How to Use Your TDEE to Reach Your Goal
Once you have your TDEE, apply the appropriate calorie adjustment:
- Fat loss: TDEE − 250 to −500 kcal/day (lose 0.25–0.5 kg/week)
- Maintenance: Eat at TDEE — monitor weight weekly and adjust ±100 kcal
- Muscle gain (lean bulk): TDEE + 200 to +300 kcal/day for minimal fat gain
- Aggressive bulk: TDEE + 500 kcal/day — faster muscle gain but more fat too
For most people pursuing fat loss, a 300–500 kcal deficit is the sweet spot — large enough to drive consistent fat loss while preserving muscle and energy levels.
The Mifflin-St Jeor Formula
This calculator uses the Mifflin-St Jeor equation to calculate BMR, then multiplies by your activity factor to get TDEE. Developed in 1990 and validated across multiple studies, it's the most accurate formula for most adults.
- Men: BMR = (10 × kg) + (6.25 × cm) − (5 × age) + 5
- Women: BMR = (10 × kg) + (6.25 × cm) − (5 × age) − 161
The result is your BMR. Multiply by the appropriate activity factor (1.2–1.9) and you have your TDEE.

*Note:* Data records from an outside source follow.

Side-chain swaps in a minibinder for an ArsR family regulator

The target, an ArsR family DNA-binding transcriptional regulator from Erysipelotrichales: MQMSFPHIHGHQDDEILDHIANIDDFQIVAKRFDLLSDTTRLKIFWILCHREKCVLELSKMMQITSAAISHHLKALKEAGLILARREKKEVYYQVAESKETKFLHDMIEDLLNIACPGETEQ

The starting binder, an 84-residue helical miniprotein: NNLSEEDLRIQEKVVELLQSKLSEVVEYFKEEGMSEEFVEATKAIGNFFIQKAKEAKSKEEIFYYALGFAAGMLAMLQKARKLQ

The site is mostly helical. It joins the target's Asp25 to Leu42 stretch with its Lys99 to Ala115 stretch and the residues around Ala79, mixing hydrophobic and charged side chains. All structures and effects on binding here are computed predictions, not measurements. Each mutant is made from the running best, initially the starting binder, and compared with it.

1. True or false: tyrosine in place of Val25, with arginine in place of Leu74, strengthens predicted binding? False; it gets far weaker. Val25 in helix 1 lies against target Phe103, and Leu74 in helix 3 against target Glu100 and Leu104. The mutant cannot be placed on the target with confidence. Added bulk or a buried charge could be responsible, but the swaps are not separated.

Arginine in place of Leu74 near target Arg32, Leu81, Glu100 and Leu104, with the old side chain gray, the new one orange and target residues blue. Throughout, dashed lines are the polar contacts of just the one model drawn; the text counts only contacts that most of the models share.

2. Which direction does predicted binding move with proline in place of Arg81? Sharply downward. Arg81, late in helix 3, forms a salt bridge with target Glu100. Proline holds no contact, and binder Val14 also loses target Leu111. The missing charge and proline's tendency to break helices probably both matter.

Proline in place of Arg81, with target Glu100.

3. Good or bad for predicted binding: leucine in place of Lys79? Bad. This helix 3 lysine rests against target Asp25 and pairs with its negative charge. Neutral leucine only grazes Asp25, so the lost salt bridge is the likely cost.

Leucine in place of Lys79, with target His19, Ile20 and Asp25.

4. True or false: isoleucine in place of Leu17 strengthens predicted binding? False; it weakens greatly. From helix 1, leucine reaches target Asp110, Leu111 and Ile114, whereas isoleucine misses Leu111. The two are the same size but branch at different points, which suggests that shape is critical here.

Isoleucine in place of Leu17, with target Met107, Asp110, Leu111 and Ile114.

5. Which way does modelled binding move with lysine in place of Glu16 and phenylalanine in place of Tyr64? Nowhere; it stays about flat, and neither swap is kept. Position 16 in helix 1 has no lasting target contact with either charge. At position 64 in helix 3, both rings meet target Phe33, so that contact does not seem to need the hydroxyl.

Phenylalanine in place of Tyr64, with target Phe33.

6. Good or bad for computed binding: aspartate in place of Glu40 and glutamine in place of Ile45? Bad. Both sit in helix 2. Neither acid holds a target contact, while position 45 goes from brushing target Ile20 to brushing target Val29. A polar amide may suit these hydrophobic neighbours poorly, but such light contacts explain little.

Why You Should Recalculate Regularly
TDEE is not a fixed number. As your body composition and weight change, so does your calorie burn. A common mistake is calculating TDEE once and never adjusting — leading to a stall after initial progress.
Recalculate every 4–6 weeks or whenever your weight changes by more than 3–5 kg. If fat loss stalls for 3+ weeks, reduce by 100–150 kcal/day rather than making dramatic cuts that hurt performance and muscle.